在自己眼中对方的表现很怪异,可在对方眼中,你们才是鬼鬼祟祟居心叵测呢!
那臭毛球可是饕餮,饕餮是好东西吗!你把最恶毒的猜疑加在它身上,大概也不会有什么偏差的。囚牛试探之后更加确定有猫腻,于是大概在他秦弈和师姐去宫室的路上,囚牛就已经在外面做好安排了。
想到这里真是哭笑不得,然而怎么解释?
居云岫宫室之外,一人一牛还在研究新的乐器,大家又奏了几曲,居云岫很是惊叹:“我这师弟,真不知道哪来这么多奇思妙想,当初的漫画,如今这些新乐器……”

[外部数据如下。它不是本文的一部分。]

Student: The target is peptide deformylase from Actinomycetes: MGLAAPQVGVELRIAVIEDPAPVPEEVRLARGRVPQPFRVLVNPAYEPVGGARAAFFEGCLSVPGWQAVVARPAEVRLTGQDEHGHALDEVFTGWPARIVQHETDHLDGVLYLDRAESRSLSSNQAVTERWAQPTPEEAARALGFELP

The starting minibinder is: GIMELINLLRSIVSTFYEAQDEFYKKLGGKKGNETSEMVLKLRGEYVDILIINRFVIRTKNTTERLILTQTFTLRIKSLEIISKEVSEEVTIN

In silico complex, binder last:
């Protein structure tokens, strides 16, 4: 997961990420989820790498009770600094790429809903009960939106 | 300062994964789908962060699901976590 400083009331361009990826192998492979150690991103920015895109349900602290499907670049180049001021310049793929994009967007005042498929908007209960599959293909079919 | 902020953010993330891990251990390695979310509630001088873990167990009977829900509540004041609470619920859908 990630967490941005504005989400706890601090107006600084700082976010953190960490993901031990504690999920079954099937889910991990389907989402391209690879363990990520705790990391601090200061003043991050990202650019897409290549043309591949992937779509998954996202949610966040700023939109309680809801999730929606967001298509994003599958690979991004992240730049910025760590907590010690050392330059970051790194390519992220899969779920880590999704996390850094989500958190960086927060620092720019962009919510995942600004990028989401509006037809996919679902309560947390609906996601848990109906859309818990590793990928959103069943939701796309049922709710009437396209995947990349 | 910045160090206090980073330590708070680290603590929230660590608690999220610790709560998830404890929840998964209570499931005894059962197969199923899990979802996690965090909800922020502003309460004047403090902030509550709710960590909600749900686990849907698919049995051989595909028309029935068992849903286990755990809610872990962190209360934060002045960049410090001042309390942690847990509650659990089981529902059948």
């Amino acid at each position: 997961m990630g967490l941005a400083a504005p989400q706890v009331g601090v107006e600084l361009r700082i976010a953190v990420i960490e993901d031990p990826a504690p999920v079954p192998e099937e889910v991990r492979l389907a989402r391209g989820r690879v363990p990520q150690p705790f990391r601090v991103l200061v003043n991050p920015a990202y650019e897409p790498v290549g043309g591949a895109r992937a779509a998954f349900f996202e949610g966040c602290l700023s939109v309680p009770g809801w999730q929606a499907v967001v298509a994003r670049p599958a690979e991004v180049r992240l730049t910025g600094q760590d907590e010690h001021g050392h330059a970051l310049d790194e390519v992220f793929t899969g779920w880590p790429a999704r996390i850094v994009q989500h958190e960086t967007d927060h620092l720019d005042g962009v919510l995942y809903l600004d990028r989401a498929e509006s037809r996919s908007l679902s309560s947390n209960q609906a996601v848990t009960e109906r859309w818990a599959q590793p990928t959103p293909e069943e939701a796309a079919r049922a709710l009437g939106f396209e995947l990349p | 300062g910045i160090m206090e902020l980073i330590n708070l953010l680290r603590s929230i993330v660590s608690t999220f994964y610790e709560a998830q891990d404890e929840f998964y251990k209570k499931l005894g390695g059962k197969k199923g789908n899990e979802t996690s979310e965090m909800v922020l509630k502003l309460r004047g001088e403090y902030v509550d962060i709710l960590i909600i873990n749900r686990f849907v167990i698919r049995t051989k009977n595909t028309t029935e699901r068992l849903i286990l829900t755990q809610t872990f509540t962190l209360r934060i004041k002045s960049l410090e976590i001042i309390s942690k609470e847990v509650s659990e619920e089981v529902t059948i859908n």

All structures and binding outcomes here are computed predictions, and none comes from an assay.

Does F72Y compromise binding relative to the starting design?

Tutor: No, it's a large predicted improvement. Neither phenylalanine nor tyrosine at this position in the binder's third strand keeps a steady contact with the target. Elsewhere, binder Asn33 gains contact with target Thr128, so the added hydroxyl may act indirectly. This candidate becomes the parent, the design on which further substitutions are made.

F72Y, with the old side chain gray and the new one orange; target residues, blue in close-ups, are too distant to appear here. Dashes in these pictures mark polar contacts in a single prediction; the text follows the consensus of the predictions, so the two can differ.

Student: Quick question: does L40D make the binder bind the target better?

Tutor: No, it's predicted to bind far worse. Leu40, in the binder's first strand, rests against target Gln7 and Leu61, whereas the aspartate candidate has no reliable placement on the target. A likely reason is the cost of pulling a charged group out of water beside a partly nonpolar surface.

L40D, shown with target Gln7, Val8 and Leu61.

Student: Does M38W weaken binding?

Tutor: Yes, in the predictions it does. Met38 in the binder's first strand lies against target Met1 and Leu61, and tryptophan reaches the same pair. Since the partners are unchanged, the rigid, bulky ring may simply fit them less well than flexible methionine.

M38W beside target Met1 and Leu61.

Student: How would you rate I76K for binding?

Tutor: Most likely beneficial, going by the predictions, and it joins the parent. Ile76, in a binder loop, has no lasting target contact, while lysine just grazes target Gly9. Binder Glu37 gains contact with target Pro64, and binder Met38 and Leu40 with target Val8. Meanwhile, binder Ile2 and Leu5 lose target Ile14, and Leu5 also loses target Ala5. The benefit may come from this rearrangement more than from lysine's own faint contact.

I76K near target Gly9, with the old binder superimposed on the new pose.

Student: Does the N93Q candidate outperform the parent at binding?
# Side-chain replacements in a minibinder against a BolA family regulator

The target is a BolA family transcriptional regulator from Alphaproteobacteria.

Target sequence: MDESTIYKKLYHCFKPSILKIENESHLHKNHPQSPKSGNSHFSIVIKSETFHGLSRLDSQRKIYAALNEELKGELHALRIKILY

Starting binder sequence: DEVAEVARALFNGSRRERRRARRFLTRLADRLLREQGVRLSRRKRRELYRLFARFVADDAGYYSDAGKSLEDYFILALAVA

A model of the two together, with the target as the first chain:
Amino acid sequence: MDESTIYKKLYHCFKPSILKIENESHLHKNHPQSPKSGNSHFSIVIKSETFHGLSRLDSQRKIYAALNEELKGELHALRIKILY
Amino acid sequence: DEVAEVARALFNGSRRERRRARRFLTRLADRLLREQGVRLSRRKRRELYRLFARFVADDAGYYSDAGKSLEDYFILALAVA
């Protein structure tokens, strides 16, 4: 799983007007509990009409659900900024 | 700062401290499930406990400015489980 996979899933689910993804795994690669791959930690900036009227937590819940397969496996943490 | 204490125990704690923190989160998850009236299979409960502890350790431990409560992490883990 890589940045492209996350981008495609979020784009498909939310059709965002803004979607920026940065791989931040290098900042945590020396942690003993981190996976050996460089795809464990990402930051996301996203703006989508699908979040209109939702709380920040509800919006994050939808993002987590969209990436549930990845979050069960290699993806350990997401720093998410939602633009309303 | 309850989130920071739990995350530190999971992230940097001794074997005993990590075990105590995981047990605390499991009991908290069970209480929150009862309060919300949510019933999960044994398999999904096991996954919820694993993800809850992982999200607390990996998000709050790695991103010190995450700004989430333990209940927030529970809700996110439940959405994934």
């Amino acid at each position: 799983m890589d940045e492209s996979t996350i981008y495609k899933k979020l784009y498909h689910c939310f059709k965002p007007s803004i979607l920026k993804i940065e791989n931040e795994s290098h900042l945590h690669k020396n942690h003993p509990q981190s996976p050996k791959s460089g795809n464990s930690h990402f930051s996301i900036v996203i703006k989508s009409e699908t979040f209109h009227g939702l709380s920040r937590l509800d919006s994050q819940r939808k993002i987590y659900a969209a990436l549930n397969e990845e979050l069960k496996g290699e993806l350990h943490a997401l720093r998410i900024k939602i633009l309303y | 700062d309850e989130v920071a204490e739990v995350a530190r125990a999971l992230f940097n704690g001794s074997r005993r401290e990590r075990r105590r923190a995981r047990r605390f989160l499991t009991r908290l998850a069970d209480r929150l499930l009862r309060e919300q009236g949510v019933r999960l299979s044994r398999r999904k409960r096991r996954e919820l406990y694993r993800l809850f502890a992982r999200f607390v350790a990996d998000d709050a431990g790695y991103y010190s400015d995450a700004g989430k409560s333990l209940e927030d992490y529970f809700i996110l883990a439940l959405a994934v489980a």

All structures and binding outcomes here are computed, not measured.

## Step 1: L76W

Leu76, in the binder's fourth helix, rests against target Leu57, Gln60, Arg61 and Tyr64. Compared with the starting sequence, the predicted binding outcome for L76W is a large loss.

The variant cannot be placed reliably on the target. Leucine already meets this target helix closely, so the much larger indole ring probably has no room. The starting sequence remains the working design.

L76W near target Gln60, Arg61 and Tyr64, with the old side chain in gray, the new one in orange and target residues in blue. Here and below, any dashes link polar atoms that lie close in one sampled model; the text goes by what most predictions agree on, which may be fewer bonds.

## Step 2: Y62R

囚牛也渐渐从沉迷之中清醒,笑道:“此人学识品貌都堪为你的道侣,就是太心大了。”
“呃?怎么说?”
“他居然对饕餮跟朋友一样,真不知道怎么想的……”
清茶两眼圈圈:“可是球球很可爱啊。”
囚牛摆摆手:“那可是饕餮,做什么花招都别信。我已试探过,它连门都不贪,当然是藏着更大的谋算。门你们或许不知道,那玩意的重要性,足以让一个君子成为小人,何况饕餮?它那表现……”
居云岫怔了怔。
门……如果因为这个原因的话,难道不是在秦弈戒指里看惯了?
“你误会了,牛牛!”居云岫一跃而起,一把掐着它的脖子:“你做了什么,快去救人!”